Aim of the exercise> In the copy, leave out the pictures and repeat all records exactly.

━━━━━━

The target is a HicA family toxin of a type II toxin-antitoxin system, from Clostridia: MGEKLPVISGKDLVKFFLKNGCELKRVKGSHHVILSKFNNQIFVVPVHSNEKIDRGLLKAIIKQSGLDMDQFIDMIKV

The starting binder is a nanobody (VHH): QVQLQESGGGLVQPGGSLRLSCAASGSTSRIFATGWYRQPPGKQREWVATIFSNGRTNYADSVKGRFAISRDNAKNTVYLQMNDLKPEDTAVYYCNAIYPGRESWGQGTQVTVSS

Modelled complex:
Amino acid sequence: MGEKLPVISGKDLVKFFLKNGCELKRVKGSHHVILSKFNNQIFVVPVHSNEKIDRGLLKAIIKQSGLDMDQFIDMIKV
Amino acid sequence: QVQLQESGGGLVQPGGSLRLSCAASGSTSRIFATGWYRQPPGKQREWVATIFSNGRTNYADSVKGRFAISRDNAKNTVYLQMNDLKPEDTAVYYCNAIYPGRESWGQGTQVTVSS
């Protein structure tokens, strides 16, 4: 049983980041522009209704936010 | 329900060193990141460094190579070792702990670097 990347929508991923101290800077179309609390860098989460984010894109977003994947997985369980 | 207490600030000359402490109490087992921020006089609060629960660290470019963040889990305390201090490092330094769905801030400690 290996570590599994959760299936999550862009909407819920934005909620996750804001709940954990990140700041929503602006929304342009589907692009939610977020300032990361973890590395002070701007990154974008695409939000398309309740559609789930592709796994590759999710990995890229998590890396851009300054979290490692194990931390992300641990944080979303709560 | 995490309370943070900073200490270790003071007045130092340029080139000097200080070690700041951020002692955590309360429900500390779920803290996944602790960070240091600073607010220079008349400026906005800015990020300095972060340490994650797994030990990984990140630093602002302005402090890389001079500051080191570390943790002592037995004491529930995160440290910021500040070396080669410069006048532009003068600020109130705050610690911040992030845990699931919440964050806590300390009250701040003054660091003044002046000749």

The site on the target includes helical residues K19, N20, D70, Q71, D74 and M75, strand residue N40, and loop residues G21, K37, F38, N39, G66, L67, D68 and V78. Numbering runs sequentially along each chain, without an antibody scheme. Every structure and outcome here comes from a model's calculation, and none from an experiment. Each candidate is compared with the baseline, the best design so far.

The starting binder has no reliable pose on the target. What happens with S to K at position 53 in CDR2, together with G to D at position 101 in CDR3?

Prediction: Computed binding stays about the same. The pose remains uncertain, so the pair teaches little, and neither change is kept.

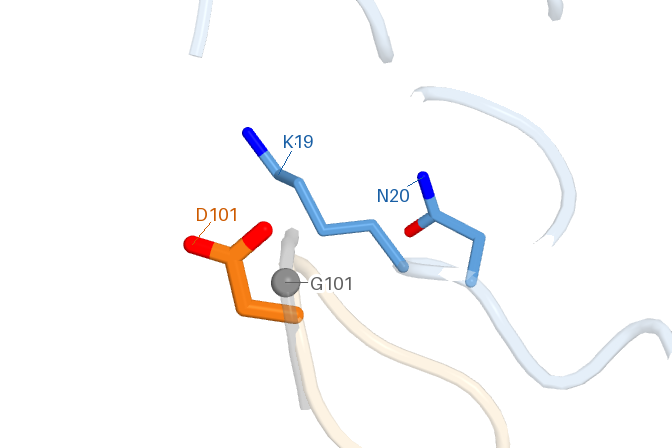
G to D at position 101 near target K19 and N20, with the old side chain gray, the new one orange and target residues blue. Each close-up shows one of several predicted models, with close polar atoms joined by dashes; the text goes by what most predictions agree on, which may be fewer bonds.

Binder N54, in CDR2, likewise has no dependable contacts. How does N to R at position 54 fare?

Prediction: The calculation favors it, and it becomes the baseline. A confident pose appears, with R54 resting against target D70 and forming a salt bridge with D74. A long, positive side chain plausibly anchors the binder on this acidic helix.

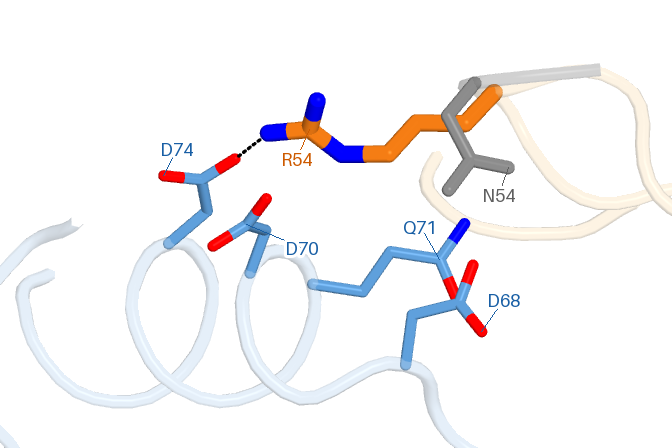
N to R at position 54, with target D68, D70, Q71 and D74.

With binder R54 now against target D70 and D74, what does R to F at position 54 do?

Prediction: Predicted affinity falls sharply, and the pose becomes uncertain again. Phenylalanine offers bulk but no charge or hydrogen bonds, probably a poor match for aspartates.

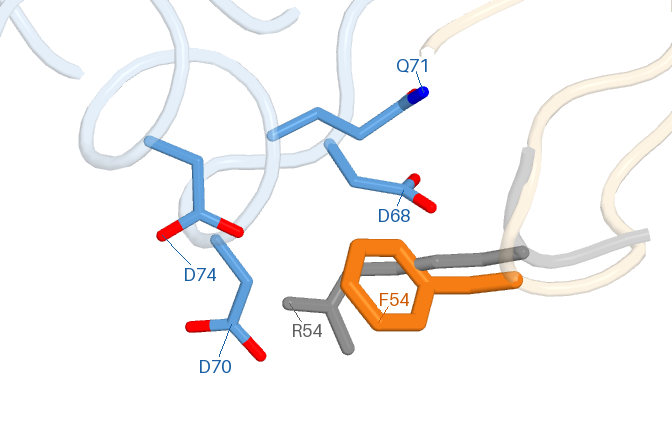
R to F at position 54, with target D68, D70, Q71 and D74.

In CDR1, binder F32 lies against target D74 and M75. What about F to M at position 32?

━━━━━━

Completed exercise>
The target is a HicA family toxin of a type II toxin-antitoxin system, from Clostridia: MGEKLPVISGKDLVKFFLKNGCELKRVKGSHHVILSKFNNQIFVVPVHSNEKIDRGLLKAIIKQSGLDMDQFIDMIKV

The starting binder is a nanobody (VHH): QVQLQESGGGLVQPGGSLRLSCAASGSTSRIFATGWYRQPPGKQREWVATIFSNGRTNYADSVKGRFAISRDNAKNTVYLQMNDLKPEDTAVYYCNAIYPGRESWGQGTQVTVSS

Modelled complex:
Amino acid sequence: MGEKLPVISGKDLVKFFLKNGCELKRVKGSHHVILSKFNNQIFVVPVHSNEKIDRGLLKAIIKQSGLDMDQFIDMIKV
Amino acid sequence: QVQLQESGGGLVQPGGSLRLSCAASGSTSRIFATGWYRQPPGKQREWVATIFSNGRTNYADSVKGRFAISRDNAKNTVYLQMNDLKPEDTAVYYCNAIYPGRESWGQGTQVTVSS
């Protein structure tokens, strides 16, 4: 049983980041522009209704936010 | 329900060193990141460094190579070792702990670097 990347929508991923101290800077179309609390860098989460984010894109977003994947997985369980 | 207490600030000359402490109490087992921020006089609060629960660290470019963040889990305390201090490092330094769905801030400690 290996570590599994959760299936999550862009909407819920934005909620996750804001709940954990990140700041929503602006929304342009589907692009939610977020300032990361973890590395002070701007990154974008695409939000398309309740559609789930592709796994590759999710990995890229998590890396851009300054979290490692194990931390992300641990944080979303709560 | 995490309370943070900073200490270790003071007045130092340029080139000097200080070690700041951020002692955590309360429900500390779920803290996944602790960070240091600073607010220079008349400026906005800015990020300095972060340490994650797994030990990984990140630093602002302005402090890389001079500051080191570390943790002592037995004491529930995160440290910021500040070396080669410069006048532009003068600020109130705050610690911040992030845990699931919440964050806590300390009250701040003054660091003044002046000749």

The site on the target includes helical residues K19, N20, D70, Q71, D74 and M75, strand residue N40, and loop residues G21, K37, F38, N39, G66, L67, D68 and V78. Numbering runs sequentially along each chain, without an antibody scheme. Every structure and outcome here comes from a model's calculation, and none from an experiment. Each candidate is compared with the baseline, the best design so far.

The starting binder has no reliable pose on the target. What happens with S to K at position 53 in CDR2, together with G to D at position 101 in CDR3?

Prediction: Computed binding stays about the same. The pose remains uncertain, so the pair teaches little, and neither change is kept.

G to D at position 101 near target K19 and N20, with the old side chain gray, the new one orange and target residues blue. Each close-up shows one of several predicted models, with close polar atoms joined by dashes; the text goes by what most predictions agree on, which may be fewer bonds.

Binder N54, in CDR2, likewise has no dependable contacts. How does N to R at position 54 fare?

Prediction: The calculation favors it, and it becomes the baseline. A confident pose appears, with R54 resting against target D70 and forming a salt bridge with D74. A long, positive side chain plausibly anchors the binder on this acidic helix.

N to R at position 54, with target D68, D70, Q71 and D74.

With binder R54 now against target D70 and D74, what does R to F at position 54 do?

Prediction: Predicted affinity falls sharply, and the pose becomes uncertain again. Phenylalanine offers bulk but no charge or hydrogen bonds, probably a poor match for aspartates.

R to F at position 54, with target D68, D70, Q71 and D74.

In CDR1, binder F32 lies against target D74 and M75. What about F to M at position 32?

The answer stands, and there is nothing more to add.